Japanes gouvernement ares fucking crazy now it's not only Japan you contaminated by burning your shit it's all over the world and specialy Canada your ruinning again and again....i have decided to buy no more from Japan and i realy hope that more people will do the same stay in your shit and eat it and live in it this is crime against the world Kadafi was killed for less then what you are doing right now hope someone wil wake up and kill those fuckers

Anonymous said...

you cant burn away radioactivity. If it were that easy they would of restored Pripyat.

Anonymous said...

Please, how far is Iwaki City from Itate-Mura?

Anonymous said...

Any Japanese citizen adversely affected by the radiation, either healthwise or through loss of property and job CAN AND SHOULD SUE.

GET TOGETHER AND SUE EVERY MEMBER OF GOVERNMENT AND EVERY MEMBER OF A CORPORATION WHO ACTED AGAINST THE HEALTH AND WELFARE OF ITS CITIZENS.

ceruleandaze said...

Iwaki City <--> Iitate-mura looks like 104 to 113 km driving, depending on the route, or about 70-80 km as the radiated crow flies.
http://bit.ly/u2T37o

Anonymous said...

Radiation apartment in Taiwan (Japanese)

http://www.youtube.com/watch?v=CT-HmyMpQkk

It looks like even if you melt the radioactive metal to make steel, the radiation follows the steel (i.e. does not get burned away).

netudiant said...

In fairness to the authorities, what is being proposed is to heat the soil enough to vaporize the cesium and concentrate the cesium in the filter.
There are lots of issues with this, notably that the 800 degree temperature suggested is sure to carbonize any organics in the soil as well, so the filters get overwhelmed and the soil is left sterile. Plus it is not clear that the cesium, bound tightly in salt form, will not resist mobilization by this treatment.
It may be possible to grow clean crops even on contaminated soil by flooding the fields with non radioactive cesium to minimize the radioactive material uptake by the plants, but the soil is beyond cleaning. It will be a scar on Japan for several centuries.

Anonymous said...

oh, for fuck's sake!

it is not possible to clean the soil. and while Fukushima keeps spewing radioactive shit, decontamination is a waste of effort!

the irradiated zones are a complete and utter loss -- and anyone who stays in this area will suffer... the ability to procreate is increasingly damaged as long as one chooses to stay in unhealthy zones. which apparently is all of northern Japan.

burning contamination spreads contamination around, so in a short period of time, all of Japan will be as fuk d as Fukushima! I mean SERIOUSLY!
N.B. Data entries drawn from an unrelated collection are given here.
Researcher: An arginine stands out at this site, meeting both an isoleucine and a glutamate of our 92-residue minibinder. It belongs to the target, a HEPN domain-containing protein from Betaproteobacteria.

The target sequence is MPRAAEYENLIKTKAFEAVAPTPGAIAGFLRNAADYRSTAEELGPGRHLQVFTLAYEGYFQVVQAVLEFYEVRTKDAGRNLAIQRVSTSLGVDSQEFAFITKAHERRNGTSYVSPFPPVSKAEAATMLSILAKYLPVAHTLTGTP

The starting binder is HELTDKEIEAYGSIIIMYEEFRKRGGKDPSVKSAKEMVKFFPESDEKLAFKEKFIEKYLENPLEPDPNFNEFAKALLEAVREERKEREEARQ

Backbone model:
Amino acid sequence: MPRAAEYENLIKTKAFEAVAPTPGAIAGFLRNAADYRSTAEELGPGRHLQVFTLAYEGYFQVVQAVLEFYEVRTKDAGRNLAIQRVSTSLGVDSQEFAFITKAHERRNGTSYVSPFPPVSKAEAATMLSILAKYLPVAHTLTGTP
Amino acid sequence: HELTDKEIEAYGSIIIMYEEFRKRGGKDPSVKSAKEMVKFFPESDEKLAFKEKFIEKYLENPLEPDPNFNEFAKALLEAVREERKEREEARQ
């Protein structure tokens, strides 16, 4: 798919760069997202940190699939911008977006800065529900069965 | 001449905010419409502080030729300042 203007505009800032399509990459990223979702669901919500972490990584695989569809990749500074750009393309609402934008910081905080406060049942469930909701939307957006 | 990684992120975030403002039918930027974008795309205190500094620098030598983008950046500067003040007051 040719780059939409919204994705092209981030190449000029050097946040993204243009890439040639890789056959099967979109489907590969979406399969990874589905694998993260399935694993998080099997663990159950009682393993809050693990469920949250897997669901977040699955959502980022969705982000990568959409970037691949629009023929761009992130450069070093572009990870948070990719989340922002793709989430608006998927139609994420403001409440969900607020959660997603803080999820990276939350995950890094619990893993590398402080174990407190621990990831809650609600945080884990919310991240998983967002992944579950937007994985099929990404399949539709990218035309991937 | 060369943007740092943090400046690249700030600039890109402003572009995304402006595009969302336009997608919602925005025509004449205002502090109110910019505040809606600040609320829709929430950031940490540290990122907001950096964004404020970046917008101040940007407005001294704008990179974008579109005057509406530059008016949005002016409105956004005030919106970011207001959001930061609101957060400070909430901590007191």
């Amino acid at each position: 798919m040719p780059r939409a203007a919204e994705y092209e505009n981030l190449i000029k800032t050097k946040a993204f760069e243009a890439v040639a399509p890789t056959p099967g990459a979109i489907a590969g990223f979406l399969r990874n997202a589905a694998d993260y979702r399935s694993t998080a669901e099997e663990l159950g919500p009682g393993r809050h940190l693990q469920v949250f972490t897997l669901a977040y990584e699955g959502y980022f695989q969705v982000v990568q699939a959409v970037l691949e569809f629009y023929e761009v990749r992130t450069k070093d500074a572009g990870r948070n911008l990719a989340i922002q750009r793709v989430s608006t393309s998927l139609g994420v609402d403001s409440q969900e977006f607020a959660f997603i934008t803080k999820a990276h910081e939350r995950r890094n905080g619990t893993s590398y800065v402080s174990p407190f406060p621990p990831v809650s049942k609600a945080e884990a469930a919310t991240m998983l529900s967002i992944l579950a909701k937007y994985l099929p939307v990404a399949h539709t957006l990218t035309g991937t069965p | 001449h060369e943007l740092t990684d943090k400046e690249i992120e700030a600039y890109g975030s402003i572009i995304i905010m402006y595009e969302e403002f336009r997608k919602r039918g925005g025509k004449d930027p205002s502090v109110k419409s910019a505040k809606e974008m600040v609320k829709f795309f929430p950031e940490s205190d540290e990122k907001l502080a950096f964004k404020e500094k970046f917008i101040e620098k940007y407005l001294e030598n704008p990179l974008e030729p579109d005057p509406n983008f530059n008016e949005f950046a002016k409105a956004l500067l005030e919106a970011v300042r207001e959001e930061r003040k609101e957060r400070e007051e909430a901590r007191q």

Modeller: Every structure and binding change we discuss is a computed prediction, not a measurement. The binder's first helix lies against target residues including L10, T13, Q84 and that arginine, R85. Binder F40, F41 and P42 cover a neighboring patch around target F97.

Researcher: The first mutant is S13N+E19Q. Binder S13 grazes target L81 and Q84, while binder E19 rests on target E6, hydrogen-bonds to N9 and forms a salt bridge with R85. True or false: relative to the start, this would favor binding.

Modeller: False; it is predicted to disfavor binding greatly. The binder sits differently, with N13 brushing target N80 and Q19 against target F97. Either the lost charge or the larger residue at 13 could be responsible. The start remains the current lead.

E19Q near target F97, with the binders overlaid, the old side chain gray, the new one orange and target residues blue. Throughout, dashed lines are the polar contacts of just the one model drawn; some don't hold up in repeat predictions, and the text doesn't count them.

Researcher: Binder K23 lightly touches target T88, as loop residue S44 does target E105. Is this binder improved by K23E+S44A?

If it were possible to clean, a company would be cleaning nuclear waste worldwide, making millions and Chernobyl region would be clean as a whistle and the former Ukrainian 'bread basket' would be in the news, big celebrations all around! --- but it is not possible -- it is a DREAM. EVACUATE!

netudiant said...

These 'we're all doomed, evacuate now!' comments are not useful.
Japan cannot evacuate its heartland, so once again, as before, Japan must bear the unbearable.
That means multiple ongoing efforts at mitigation, many of which will be useless or wasteful or both.
It will probably take a generation to get this mess adequately cleaned up.
The one ray of light is that the reactors have pretty much stopped spewing. The decay heat is low enough at this point (about 10 megawatts) and the water injection high enough that the heat is not thrown off as steam any more.